Znajomy i dwójka jego kompanów
Kryminalni po kilku godzinach wytypowali i zatrzymali potencjalnych sprawców. Jak się okazało, tylko jeden z nich znał 51-latka.
- To znani policji mężczyźni w wieku 25-29 lat. W godzinach wieczornych rozpoczęły się zatrzymania w różnych miejscach Zielonej Góry - informowała Małgorzata Stanisławska, rzecznik zielonogórskiej policji.
Próbował uciekać
Jeden z nich próbował uciec. Wyskoczył z balkonu znajdującego się na trzecim piętrze bloku mieszkalnego i zjechał po wcześniej przygotowanej linie. Wprost w ręce policjantów. - Okazało się, że mężczyzna jest poszukiwany do odbycia kary trzech lat pozbawienia wolności - relacjonuje policjantka.
Wszyscy zatrzymani mężczyźni byli wcześniej notowani. Dwaj z nich byli poszukiwani przez policję, a jeden niecały miesiąc wcześniej usłyszał zarzut za rozbój.
Milczą
I wszyscy nie są rozmowni.
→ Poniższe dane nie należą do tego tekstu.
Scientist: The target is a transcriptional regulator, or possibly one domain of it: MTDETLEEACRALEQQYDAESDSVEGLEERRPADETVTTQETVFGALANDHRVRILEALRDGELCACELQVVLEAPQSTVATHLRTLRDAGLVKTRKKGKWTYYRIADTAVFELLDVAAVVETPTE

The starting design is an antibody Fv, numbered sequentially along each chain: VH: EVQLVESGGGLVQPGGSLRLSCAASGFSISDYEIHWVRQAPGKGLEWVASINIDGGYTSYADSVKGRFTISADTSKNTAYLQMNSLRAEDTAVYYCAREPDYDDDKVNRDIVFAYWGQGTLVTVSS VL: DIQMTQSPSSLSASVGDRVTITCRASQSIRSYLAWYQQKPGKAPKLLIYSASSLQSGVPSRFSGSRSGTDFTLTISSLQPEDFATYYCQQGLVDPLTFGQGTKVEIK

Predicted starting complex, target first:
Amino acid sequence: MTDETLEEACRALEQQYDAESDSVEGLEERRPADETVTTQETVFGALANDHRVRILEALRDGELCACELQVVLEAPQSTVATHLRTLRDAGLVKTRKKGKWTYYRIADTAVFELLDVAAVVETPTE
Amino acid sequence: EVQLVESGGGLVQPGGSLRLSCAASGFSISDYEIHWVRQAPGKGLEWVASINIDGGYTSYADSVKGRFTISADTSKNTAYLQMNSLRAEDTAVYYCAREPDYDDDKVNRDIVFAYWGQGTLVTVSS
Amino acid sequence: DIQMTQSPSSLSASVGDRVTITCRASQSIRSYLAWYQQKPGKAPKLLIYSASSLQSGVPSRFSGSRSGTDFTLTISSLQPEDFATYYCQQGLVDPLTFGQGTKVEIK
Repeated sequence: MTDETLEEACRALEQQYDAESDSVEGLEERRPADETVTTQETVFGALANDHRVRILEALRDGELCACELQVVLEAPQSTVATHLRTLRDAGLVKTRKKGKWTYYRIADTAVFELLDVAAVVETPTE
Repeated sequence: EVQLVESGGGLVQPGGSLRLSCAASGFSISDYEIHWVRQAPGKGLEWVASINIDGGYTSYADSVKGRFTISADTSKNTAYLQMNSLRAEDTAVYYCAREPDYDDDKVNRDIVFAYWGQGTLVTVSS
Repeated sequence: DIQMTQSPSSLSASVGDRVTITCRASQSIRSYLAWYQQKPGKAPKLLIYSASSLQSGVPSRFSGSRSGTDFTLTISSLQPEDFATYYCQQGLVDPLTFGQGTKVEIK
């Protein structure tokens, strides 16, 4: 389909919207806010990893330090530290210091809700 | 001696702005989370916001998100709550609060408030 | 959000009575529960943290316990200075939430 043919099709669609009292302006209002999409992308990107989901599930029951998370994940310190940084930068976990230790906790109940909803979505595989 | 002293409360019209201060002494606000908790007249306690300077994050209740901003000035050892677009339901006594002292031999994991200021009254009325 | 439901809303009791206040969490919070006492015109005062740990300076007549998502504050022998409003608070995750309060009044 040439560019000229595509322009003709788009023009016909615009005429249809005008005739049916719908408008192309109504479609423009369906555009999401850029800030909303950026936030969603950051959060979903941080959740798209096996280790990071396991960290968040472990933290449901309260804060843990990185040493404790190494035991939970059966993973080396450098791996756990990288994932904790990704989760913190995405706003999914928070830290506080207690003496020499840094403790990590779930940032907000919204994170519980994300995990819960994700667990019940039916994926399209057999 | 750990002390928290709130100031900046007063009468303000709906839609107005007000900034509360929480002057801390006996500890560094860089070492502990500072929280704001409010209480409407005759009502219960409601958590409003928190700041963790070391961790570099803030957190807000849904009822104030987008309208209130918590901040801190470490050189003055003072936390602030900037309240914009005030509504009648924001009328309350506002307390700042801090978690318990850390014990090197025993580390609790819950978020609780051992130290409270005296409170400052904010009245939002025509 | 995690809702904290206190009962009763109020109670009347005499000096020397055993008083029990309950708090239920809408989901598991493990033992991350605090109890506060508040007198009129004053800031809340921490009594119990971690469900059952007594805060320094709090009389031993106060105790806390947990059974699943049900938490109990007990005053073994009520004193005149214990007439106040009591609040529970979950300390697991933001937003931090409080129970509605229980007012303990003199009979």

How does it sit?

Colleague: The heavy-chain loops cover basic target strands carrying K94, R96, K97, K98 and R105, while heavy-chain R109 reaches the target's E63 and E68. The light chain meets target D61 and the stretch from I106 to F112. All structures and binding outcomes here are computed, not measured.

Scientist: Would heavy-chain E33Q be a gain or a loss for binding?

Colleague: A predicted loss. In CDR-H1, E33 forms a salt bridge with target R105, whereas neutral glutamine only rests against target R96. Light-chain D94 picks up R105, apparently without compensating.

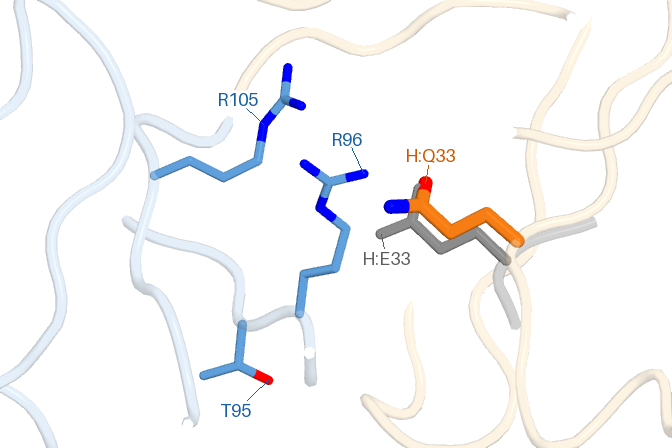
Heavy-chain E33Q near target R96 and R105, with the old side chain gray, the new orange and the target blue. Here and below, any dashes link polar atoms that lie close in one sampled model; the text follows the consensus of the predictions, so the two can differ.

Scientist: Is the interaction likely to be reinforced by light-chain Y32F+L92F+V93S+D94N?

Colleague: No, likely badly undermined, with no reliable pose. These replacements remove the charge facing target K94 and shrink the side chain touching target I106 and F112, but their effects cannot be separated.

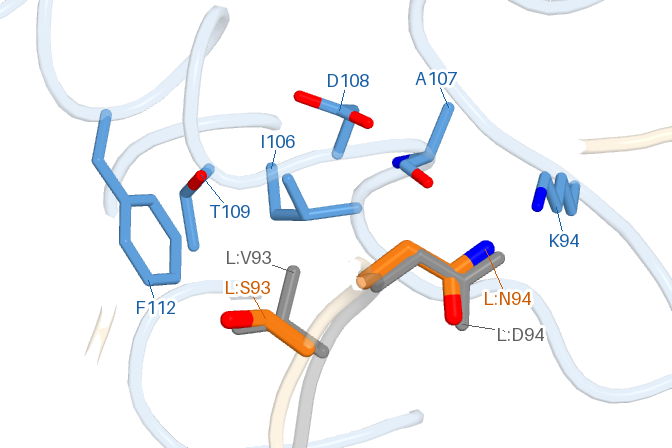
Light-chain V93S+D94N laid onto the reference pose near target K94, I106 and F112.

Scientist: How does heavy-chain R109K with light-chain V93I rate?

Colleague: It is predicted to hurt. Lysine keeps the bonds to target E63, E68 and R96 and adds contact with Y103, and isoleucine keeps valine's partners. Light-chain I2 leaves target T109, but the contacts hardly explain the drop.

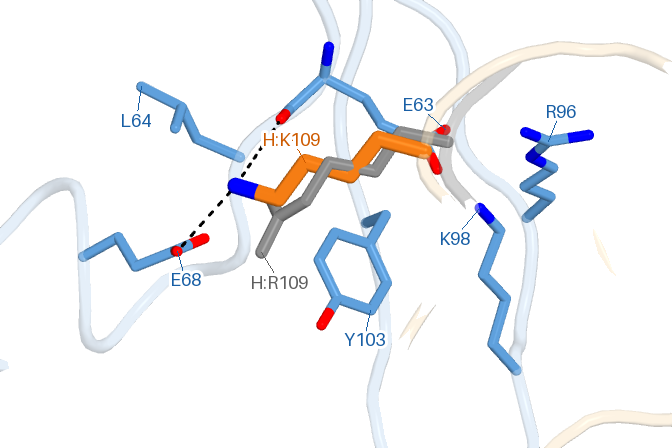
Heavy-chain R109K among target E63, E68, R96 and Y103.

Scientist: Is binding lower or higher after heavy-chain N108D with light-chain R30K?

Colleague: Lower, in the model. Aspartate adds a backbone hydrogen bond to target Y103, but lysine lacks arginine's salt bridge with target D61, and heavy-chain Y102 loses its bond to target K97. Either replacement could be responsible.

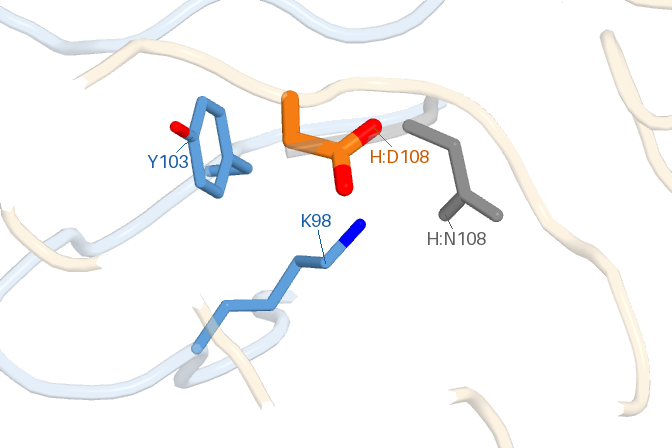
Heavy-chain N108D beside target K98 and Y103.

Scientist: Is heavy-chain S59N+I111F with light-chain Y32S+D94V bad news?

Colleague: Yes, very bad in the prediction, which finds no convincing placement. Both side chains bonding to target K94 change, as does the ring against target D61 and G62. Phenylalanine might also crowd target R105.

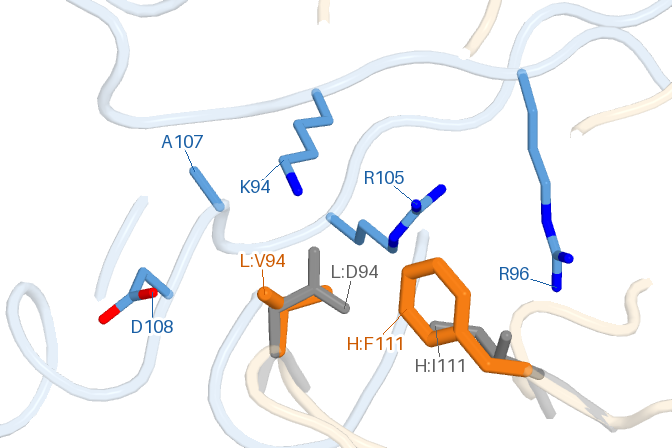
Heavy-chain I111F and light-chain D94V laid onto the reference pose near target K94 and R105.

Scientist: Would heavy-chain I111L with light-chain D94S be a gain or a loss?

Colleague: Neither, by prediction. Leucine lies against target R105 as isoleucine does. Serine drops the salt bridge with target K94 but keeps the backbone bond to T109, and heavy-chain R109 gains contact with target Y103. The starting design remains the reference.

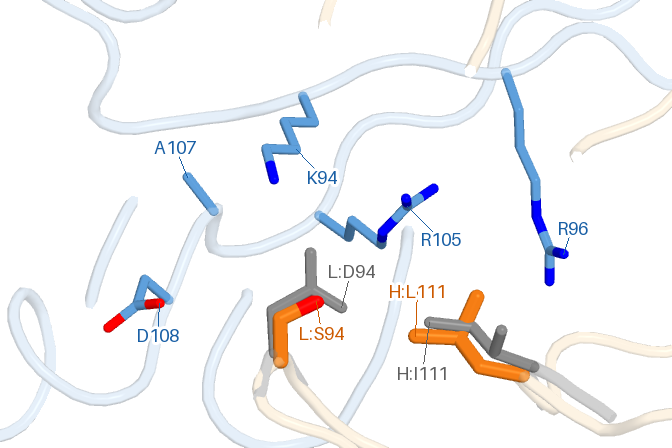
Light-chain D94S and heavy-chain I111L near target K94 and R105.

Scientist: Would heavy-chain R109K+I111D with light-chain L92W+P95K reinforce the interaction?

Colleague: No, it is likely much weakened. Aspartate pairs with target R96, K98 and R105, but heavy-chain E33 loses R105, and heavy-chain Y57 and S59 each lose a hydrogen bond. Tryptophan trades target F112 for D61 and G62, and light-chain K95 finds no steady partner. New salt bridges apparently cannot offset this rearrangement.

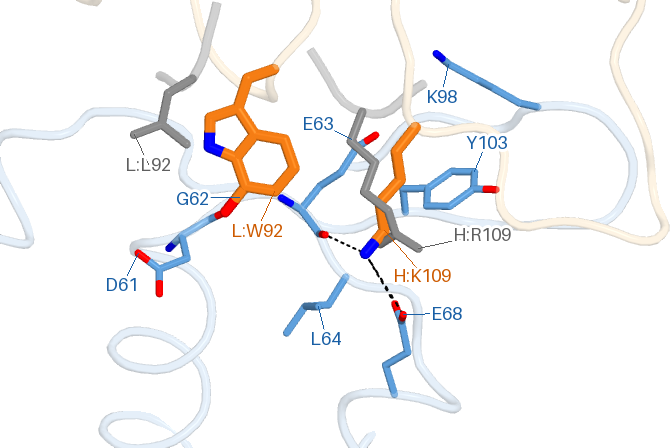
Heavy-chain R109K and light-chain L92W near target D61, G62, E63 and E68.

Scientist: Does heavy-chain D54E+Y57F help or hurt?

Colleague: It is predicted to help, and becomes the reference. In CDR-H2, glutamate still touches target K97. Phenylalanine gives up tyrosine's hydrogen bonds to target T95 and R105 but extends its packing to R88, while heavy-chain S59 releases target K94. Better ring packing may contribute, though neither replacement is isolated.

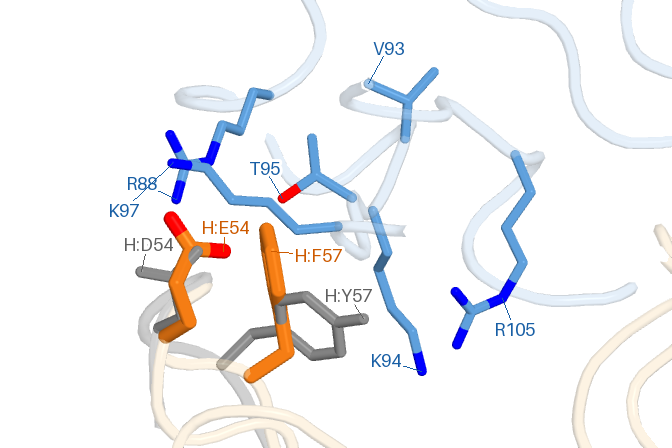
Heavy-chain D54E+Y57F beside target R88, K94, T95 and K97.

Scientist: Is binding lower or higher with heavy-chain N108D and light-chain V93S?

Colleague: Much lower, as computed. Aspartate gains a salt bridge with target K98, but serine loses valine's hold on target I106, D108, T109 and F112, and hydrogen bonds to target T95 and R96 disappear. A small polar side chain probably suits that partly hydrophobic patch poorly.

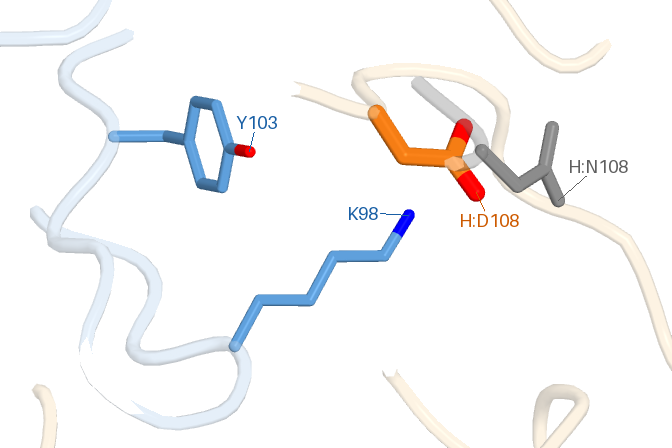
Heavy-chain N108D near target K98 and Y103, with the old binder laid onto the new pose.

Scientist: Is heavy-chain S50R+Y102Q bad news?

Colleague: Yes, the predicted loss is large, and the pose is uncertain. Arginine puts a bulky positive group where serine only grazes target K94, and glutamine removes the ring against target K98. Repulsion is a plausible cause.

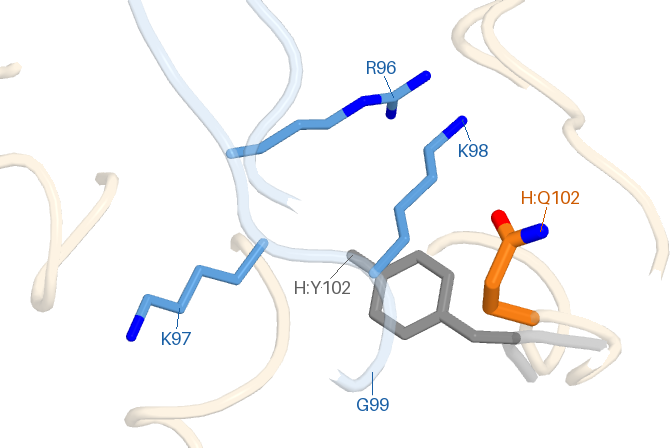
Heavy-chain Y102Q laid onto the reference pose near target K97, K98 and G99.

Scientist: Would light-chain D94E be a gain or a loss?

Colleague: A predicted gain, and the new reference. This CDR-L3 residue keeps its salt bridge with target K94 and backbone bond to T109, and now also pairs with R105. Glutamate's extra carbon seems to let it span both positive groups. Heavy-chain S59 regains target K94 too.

Stąd nadal okoliczności obcięcia palca 51-latkowi pozostaje zagadką. Bo milczy także poszkodowany. - Wszyscy zatrzymani usłyszeli zarzuty. Dwóch odpowie za spowodowanie obrażeń ciała, pozbawienie wolności oraz zmuszanie do określonych zachowań w celu wymuszenia zwrotu wierzytelności - informuje Zbigniew Fąfera z zielonogórskiej prokuratury.
Ta dwójka trafiła do aresztu. Trzeci z mężczyzn odpowie za pomocnictwo. - Zastosowano wobec niego dozór policyjny - podaje Fąfera.